He gave a low musical laugh. "Pardon me, mademoiselle," he said, "but really your words amuse me. 'A disinterested villain!' Believe me, when I tell you that disinterested villany is as great an impossibility as disinterested virtue. You are mistaken, mademoiselle, but only as to the nature of the reward I come to claim. You would confine the question to one of money. Cannot you imagine that I have acted in the hope of a higher reward than any recompense your banker's book could afford me?"

She looked at him with a puzzled expression, but his face was hidden. He was trifling with his light riding-whip, and looking down at the hearth. After a minute's pause he lifted his head, and glanced at her with the same dangerous smile.

"You cannot guess, then, mademoiselle, the price I claim for my services yonder?" he asked.

"No."

"Nay, mademoiselle, reflect."

"It would be useless. I might anticipate your claiming half my fortune, as I am, in a manner, in your power———"

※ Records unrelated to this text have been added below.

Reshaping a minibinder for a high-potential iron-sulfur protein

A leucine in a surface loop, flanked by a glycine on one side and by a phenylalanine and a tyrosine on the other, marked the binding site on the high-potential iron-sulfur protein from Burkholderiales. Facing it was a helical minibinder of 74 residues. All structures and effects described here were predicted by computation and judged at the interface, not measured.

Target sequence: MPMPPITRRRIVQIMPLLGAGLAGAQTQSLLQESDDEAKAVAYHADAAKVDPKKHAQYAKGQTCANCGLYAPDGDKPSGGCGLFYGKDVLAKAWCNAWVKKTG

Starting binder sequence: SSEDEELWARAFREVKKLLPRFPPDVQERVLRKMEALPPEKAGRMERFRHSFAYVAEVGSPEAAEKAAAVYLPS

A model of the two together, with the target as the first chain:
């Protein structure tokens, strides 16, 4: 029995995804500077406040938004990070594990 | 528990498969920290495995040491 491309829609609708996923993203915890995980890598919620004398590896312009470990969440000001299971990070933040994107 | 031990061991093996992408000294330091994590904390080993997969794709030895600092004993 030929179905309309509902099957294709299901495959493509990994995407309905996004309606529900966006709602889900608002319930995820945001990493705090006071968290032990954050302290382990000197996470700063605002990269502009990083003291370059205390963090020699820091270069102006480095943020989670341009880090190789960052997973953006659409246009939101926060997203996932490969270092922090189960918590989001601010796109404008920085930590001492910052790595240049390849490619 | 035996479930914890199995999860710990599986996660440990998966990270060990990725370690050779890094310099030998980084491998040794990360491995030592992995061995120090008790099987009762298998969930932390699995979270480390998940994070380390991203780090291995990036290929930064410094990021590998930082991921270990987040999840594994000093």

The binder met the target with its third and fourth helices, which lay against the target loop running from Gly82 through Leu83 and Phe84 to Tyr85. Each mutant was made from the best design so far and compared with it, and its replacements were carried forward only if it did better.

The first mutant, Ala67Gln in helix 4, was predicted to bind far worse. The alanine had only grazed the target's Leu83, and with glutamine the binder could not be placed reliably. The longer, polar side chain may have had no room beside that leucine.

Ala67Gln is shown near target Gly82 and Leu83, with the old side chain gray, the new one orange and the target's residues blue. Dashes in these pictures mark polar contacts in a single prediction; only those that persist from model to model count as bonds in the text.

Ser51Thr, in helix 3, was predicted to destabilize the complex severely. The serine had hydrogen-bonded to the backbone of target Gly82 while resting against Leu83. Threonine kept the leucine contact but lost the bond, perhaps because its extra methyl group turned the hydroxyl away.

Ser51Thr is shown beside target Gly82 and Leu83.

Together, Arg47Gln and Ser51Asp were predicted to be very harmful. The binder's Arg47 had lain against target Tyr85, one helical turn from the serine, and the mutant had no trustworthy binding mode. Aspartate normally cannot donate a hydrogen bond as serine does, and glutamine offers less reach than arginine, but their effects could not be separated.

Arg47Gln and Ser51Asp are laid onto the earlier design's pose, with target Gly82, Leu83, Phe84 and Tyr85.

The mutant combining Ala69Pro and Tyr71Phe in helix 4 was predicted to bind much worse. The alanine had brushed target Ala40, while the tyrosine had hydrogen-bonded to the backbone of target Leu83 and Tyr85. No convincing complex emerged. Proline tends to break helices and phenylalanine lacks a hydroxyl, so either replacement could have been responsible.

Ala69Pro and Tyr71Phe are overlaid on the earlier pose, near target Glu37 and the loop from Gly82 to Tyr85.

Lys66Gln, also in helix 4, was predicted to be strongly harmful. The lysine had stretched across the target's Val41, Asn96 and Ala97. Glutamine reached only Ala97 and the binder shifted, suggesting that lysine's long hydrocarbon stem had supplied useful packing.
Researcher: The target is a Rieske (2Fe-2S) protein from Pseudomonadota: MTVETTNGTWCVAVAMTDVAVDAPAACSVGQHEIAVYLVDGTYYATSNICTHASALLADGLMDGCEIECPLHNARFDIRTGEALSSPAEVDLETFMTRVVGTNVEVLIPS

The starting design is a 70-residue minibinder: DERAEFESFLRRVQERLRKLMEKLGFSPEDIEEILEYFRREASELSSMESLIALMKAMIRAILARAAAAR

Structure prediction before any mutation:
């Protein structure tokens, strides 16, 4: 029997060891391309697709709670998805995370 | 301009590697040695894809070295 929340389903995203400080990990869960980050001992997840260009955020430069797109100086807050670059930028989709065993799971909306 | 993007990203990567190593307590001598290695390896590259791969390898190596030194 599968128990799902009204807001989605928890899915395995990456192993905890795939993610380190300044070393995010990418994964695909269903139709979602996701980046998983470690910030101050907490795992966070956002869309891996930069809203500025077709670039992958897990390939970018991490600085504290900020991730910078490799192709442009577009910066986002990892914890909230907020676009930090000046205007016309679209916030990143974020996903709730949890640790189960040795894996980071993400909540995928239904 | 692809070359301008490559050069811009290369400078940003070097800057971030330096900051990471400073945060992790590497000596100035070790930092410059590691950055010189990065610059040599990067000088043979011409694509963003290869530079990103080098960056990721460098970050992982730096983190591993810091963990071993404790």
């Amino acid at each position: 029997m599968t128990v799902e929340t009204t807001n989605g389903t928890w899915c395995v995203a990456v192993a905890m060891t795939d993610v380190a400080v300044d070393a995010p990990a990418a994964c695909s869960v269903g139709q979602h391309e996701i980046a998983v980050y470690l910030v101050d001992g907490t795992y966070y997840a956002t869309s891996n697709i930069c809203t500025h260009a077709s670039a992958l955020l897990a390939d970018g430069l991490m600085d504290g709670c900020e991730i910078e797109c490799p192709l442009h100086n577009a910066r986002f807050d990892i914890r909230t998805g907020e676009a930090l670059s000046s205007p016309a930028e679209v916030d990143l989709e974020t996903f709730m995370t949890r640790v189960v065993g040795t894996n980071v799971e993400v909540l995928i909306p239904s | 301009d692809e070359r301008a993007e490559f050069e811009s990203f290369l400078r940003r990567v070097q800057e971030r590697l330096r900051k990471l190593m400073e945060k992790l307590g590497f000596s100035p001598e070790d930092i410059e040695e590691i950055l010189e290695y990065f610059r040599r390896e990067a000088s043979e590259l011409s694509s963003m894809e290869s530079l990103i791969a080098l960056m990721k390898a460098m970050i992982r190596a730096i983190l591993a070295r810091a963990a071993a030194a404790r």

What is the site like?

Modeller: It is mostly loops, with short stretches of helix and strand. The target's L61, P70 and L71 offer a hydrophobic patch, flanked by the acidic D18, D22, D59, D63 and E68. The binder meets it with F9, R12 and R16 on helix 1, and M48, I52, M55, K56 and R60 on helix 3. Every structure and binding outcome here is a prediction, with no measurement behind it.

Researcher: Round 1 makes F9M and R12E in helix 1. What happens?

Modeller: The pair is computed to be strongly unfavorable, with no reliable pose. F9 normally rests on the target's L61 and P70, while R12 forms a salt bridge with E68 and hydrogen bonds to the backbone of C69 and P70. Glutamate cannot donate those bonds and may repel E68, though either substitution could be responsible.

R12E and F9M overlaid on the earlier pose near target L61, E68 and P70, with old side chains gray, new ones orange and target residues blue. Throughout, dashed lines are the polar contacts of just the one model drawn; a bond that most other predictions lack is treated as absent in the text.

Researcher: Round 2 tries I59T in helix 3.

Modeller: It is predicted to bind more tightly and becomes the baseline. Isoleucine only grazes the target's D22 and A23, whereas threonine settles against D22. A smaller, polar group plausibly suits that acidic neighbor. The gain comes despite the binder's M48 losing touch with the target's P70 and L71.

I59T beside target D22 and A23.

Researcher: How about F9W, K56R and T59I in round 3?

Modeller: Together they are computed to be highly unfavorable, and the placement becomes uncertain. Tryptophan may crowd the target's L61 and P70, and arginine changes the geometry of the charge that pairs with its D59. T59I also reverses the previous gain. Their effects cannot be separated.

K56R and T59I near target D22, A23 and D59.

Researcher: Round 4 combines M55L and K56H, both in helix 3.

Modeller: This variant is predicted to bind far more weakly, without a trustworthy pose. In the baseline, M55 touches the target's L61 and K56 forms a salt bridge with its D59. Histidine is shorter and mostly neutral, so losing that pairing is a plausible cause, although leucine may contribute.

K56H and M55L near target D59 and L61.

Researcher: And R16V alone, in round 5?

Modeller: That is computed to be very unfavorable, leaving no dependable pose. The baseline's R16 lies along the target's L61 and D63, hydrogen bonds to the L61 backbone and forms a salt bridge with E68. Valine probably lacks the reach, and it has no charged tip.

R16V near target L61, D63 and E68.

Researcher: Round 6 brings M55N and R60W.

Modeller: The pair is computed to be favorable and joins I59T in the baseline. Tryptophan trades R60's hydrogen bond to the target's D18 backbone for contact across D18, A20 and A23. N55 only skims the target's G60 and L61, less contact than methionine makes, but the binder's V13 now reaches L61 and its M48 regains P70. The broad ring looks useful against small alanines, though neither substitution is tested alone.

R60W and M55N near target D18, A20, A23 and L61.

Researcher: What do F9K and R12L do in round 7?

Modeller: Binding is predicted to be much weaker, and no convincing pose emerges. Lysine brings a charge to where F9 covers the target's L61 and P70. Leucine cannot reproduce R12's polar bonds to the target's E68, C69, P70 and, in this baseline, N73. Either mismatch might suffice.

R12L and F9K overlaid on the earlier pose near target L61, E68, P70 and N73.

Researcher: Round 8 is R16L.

"Oh, yes," he murmured softly, interrupting her, "you are, in a manner, in my power certainly."

"But the possibility of your claiming from me anything except money has never for a moment occurred to me."

"Mademoiselle, when first I saw you I looked at you through an opera-glass from my place in the stalls of the Italian Opera. The glass, mademoiselle, was an excellent one, for it revealed every line and every change in your beautiful face. From my observation of that face I made two or three conclusions about your character, which I now find were not made upon false premises. You are impulsive, mademoiselle, but you are not far-seeing. You are strong in your resolutions when once your mind is fixed; but that mind is easily influenced by others. You have passion, genius, courage—rare and beautiful gifts which distinguish you from the rest of womankind; but you have not that power of calculation, that inductive science, which never sees the effect without looking for the cause, which men have christened mathematics. I, mademoiselle, am a mathematician. As such, I sat down to play a deep and dangerous game with you; and as such, now that the hour has come at which I can show my hand, you will see that I hold the winning cards."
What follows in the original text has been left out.